元正找來焚心大師與他單獨閑聊。元正說道:“老和尚,你真是個高人呀,知人之所未知,言人之所未言,上窮碧落下黃泉,無不在你的預料之中,先前我老叫化還真是看走眼了!失敬得緊呀!”
“老哥你就別在這裏挖苦我了,我現在這心裏可是憋悶得慌。‘寂寞流浪人’之事不幸言中,老頭子反而因此對我們不理不睬,你說老納我應該是高興還是悲哀呢?”
“這不是你的錯,你自然無須自責。現在的問題是寂心已經失蹤三天,卻搜尋不出半點蛛絲馬跡,如此下去,可不是個辦法,我們不能被人家牽著鼻子走,否則寂心是死是活便無法得知,更談不上設法營救他出來了。你說是不是?”
“有理。”
“我們現在急需要解決的問題是要想方設法獲知‘寂寞流浪人’劫持寂心的真正意圖,如果隻是一時之興起,寂心尚有活命的可能,反之,則後果不堪設想。所以我們要做好最壞的打算,以防不測。”
“問題是我們對對方的底細一無所知,這該如何下手搜尋人質並進行營救呢?”
“我在想,既然‘寂寞流浪人’發來這封信件給鳴蟬,就說明他劫持人質的動機不在殺人,而是另有目的,所以寂心應該暫時沒有性命之憂,不必過於擔心;而孫大郎客棧所擺的空城計,多半是想試探我們對寂心性命的關切程度,以為他的下一步計劃的實施提供必要的參考依據。”
“老叫化,那依你所見,我們又當如何打開突破口呢?”
“我們在明,他在暗,我們對他的情況一片空白,而他卻對我們的一舉一動了如指掌,這樣的格局顯然對我們非常不利。”
“沒錯。”
“我們要逆轉形勢,變被動為主動,必須要知道三天前鳴蟬與寂心二人到底遇上或者得罪了什麼人,他們之間有沒有不可調和的矛盾或者利害衝突,這些人劫持寂心是單方麵的個人恩怨還是劍指武當惡意挑釁?我們隻有把這些問題弄明白了,才能更好地理清思路,還原真相,在盡可能短的時間內找出隱藏在背後的神秘人,予以殲滅,救人於水火之中。”
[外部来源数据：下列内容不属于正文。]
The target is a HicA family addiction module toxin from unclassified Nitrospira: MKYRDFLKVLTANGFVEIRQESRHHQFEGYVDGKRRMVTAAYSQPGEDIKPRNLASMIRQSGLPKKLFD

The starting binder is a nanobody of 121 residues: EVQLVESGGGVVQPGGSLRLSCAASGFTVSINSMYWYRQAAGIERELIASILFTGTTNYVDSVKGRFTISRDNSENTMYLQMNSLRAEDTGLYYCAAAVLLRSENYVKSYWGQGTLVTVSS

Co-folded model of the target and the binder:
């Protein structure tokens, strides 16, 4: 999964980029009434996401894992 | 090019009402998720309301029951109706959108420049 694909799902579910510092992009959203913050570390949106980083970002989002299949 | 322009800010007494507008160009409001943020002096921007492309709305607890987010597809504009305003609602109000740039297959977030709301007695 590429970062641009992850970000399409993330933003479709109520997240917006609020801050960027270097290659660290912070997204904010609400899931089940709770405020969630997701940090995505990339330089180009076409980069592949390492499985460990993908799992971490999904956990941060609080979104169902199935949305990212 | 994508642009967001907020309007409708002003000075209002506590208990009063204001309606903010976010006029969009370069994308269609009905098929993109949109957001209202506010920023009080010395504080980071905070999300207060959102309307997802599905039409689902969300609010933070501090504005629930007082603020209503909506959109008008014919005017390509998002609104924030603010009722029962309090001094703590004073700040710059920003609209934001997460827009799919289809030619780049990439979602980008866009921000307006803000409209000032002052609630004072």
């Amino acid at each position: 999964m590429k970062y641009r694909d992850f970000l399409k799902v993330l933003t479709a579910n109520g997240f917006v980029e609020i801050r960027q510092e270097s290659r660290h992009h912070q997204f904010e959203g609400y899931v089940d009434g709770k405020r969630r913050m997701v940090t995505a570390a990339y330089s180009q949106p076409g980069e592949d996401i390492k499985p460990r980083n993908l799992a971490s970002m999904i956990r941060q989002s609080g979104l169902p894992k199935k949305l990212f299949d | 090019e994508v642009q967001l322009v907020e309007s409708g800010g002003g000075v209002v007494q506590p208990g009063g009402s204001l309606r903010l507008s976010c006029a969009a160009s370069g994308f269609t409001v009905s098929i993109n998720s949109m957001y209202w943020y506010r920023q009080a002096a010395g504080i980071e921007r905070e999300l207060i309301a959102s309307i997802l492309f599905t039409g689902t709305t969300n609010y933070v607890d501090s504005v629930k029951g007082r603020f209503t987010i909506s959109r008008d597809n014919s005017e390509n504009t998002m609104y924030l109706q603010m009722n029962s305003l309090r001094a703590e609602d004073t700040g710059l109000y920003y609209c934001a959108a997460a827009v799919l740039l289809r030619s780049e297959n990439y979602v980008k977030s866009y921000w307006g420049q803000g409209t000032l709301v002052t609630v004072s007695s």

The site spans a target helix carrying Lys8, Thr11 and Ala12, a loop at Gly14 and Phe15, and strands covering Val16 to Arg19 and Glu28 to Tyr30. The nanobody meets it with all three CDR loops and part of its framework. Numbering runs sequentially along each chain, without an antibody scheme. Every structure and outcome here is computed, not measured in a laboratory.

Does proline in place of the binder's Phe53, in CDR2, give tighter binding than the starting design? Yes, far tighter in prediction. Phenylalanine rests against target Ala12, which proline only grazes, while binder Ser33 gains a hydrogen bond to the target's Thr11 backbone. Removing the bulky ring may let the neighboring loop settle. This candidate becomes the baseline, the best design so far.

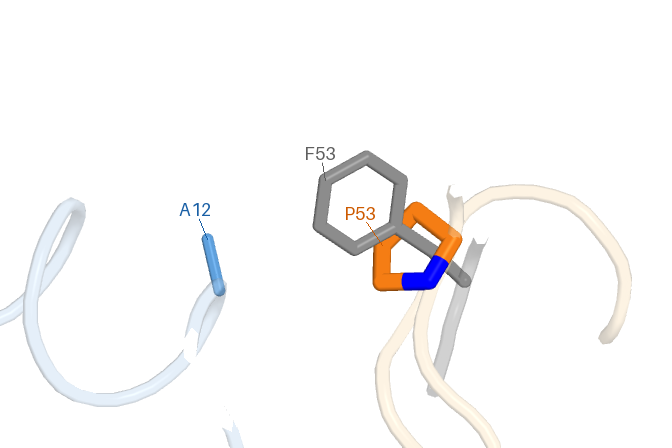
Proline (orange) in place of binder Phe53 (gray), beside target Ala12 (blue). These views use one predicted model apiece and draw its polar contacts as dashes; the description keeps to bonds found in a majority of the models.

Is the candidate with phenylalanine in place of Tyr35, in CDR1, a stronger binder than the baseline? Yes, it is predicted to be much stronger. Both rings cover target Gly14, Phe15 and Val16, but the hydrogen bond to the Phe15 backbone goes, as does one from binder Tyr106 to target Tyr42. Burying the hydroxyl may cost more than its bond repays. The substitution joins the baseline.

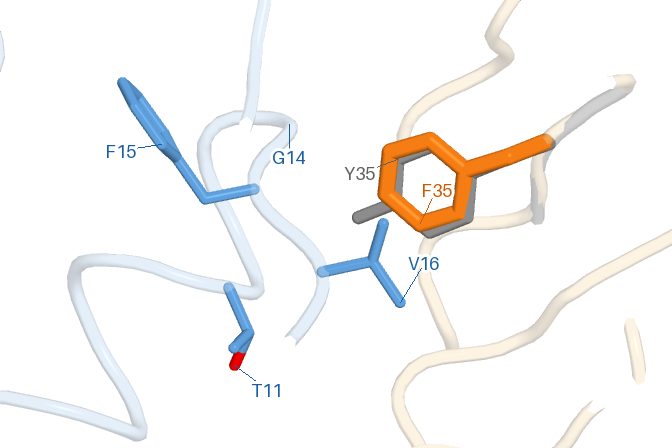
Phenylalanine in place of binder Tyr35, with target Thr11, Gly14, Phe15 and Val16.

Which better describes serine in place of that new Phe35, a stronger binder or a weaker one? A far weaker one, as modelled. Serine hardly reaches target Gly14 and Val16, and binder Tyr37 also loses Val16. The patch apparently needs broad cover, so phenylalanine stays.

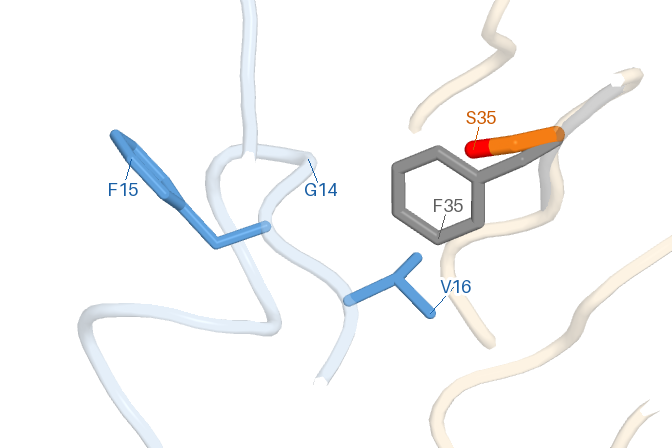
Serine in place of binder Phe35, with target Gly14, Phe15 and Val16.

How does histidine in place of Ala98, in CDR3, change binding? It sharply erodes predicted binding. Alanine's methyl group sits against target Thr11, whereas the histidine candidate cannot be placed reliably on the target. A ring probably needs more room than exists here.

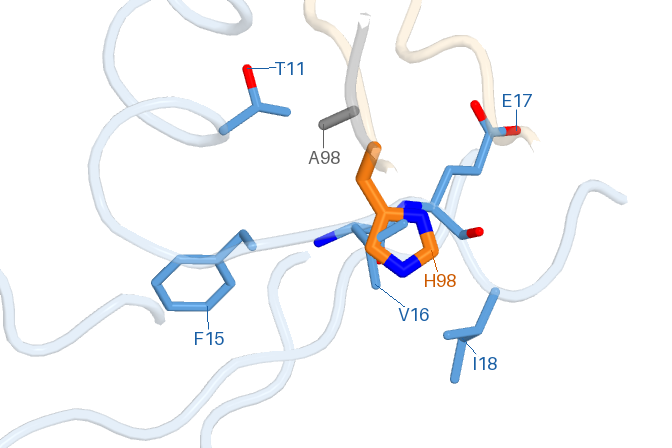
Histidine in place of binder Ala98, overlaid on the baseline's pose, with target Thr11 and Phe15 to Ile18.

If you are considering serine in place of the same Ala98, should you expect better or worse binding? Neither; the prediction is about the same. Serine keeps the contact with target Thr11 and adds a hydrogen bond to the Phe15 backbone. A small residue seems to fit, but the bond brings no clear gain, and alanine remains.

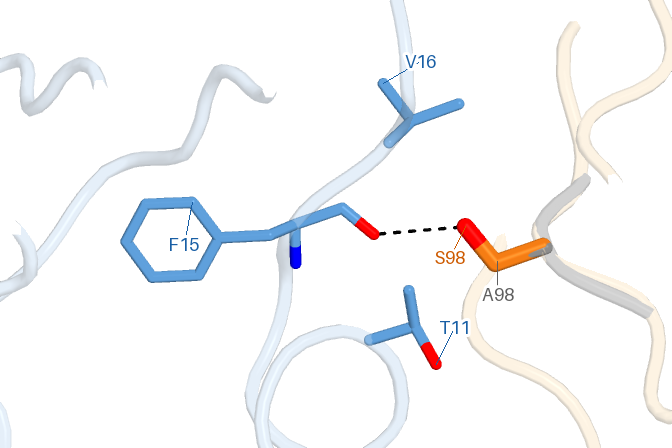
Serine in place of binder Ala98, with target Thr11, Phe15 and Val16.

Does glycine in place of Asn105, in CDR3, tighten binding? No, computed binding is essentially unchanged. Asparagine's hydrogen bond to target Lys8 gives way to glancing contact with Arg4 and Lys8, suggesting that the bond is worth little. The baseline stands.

“既然如此,我們這就去找鳴蟬談談,看看能不能給我們帶來驚喜。”
“好,正有此意。”說完,元正與焚心大師尋找鳴蟬問話去了。
鳴蟬守候在掌門師伯淩虛子道長門前,雖心急如焚,煩躁不安,卻也無計可施,隻是一味地踱來踱去,走走停停,盼望淩虛子快點出來,以慰下懷。恍惚間,看見元正與焚心大師走了過來,似有話說,便麵帶愁容地上前問候。
元正說明來意後,便直截了當地問道:“鳴蟬道長,此事事關重大,希望你不要有所顧慮,為了寂心,也為清除這股孽障之氣,好好想一想,三天前你有沒有接觸到什麼怪異的或與眾不同之人?”
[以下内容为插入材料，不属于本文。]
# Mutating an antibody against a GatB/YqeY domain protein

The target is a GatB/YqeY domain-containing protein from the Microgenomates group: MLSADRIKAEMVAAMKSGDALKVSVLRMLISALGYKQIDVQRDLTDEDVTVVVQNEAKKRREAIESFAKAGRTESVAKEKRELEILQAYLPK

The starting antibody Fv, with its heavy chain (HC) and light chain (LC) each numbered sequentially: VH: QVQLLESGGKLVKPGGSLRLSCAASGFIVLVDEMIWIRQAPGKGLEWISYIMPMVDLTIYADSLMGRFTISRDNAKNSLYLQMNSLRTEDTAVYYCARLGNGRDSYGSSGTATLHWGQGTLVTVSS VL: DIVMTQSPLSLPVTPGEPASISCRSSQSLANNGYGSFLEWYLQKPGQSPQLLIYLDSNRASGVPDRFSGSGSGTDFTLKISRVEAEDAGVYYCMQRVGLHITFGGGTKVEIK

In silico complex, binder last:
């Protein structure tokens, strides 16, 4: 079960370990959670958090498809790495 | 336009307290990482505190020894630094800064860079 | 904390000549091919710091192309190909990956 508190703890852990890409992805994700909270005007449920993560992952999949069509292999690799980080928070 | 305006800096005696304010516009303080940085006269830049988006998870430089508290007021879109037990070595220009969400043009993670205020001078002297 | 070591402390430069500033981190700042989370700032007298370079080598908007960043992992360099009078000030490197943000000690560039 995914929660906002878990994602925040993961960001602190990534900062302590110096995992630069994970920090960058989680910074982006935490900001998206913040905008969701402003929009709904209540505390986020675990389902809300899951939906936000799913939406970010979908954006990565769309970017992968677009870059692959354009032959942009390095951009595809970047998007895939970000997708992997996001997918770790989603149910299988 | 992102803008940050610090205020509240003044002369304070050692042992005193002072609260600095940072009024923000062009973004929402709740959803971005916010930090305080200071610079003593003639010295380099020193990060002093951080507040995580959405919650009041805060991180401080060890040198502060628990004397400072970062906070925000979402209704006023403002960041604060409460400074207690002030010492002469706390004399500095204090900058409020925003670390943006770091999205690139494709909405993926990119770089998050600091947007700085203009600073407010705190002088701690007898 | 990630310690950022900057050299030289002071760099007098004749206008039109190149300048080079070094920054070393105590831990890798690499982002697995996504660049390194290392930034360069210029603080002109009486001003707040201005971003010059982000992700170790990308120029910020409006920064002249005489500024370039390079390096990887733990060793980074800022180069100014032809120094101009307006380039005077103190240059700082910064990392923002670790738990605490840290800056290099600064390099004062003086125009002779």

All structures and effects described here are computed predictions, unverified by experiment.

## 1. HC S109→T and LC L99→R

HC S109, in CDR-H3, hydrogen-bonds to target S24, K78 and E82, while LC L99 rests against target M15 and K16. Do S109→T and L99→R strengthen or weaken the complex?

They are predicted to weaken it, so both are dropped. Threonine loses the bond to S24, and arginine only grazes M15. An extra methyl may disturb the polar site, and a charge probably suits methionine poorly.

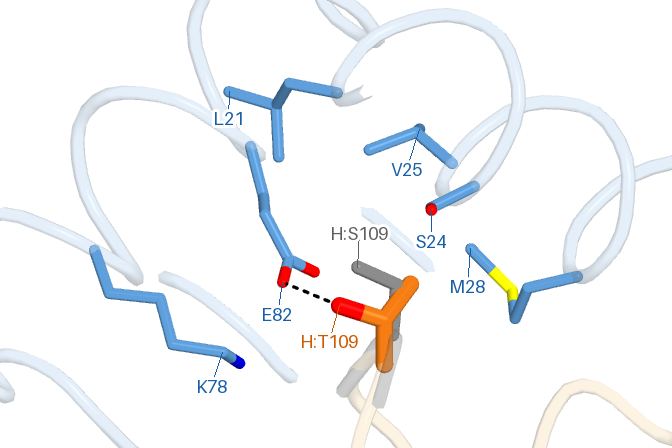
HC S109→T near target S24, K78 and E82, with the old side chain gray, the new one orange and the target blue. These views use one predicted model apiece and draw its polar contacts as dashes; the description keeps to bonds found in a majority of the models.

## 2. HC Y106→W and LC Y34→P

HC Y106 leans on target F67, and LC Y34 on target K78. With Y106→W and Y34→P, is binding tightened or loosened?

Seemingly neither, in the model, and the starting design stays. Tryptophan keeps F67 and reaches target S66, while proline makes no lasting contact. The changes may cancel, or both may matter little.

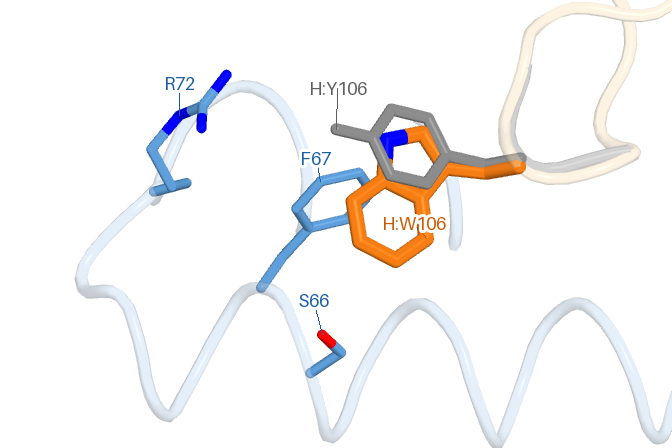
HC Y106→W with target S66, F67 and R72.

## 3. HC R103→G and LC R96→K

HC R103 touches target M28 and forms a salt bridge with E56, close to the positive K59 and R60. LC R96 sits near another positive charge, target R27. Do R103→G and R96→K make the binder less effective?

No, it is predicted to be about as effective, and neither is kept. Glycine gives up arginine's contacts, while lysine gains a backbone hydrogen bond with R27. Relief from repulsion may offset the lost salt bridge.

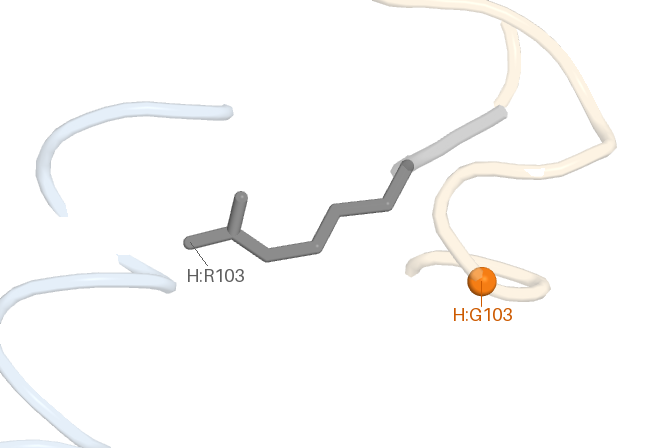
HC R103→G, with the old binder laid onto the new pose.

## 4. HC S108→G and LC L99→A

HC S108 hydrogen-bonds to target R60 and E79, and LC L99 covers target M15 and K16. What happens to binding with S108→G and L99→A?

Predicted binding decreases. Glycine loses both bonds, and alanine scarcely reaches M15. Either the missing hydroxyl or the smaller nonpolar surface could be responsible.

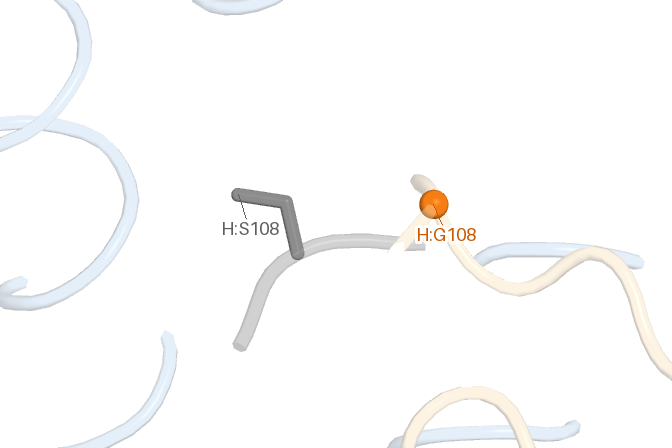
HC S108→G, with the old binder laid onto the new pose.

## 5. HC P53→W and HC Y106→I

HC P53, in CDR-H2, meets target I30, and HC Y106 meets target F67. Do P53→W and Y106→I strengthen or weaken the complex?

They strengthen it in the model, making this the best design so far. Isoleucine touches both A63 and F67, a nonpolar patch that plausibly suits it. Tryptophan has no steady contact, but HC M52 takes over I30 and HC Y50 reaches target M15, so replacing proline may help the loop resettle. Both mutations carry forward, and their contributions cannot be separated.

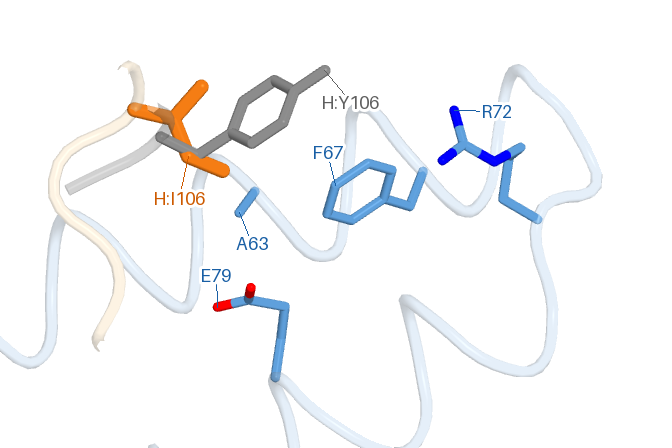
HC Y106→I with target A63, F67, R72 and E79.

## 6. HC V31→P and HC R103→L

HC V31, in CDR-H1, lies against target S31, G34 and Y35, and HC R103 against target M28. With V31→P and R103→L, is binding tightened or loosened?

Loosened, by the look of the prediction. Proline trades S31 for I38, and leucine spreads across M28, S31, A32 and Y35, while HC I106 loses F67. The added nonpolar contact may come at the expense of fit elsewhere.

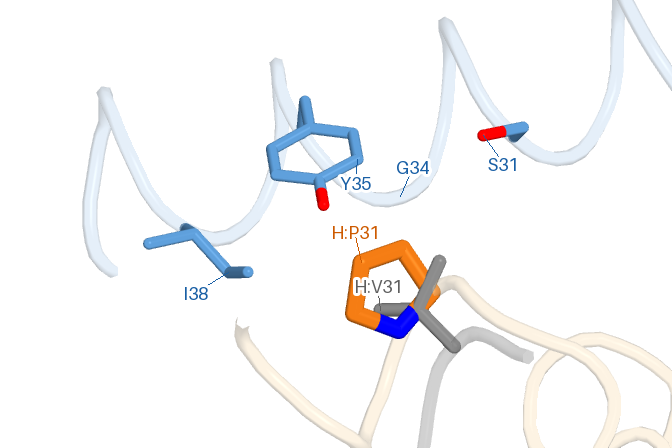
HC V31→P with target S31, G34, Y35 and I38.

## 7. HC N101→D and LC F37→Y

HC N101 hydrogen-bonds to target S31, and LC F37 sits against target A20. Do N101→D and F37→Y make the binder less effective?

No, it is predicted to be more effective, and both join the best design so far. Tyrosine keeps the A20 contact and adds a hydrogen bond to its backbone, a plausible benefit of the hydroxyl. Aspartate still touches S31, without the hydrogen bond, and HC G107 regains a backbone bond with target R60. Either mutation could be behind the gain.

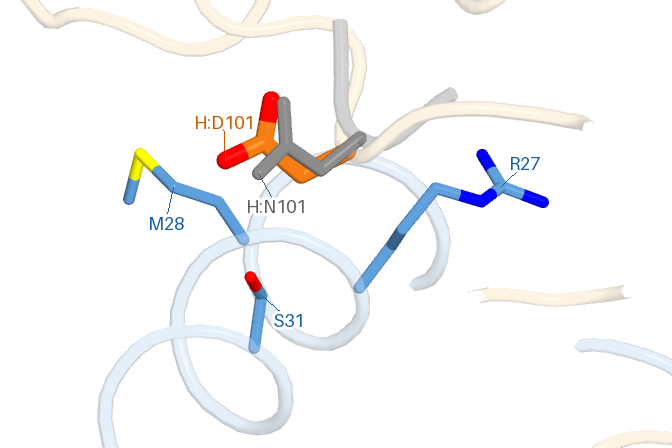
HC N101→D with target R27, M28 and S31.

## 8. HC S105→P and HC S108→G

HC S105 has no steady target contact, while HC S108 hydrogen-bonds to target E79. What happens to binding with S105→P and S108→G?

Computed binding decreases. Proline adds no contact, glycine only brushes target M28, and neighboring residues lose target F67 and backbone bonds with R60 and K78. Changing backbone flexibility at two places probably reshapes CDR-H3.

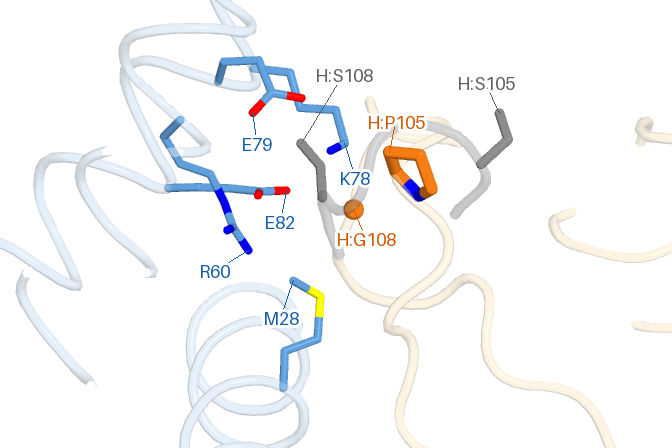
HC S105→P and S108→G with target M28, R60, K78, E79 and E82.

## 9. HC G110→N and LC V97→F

鳴蟬想了想,說道:“怪異的,沒有;與眾不同的嘛,倒有一個。”
元正追問道:“這個人怎生打扮?有甚胡突處?快快道來。”
鳴蟬說道:“此人中等身材,相貌一般,年紀約莫三十歲光景,像是個走江湖混生的雜貨,表麵上看倒也沒什麼突兀顯眼之處,隻是怪就怪在此人單槍匹馬直闖武當,為的隻是拜掌門師伯為師,得其真傳,無論我怎麼勸說,他都不聽在耳中。你想呀,但凡天下武林中人,誰人不知掌門師伯從不收徒授藝,就憑他區區一個混混,也想嚐那賴蛤蟆吃天鵝肉的便宜,不是個瘋子也是個傻子。”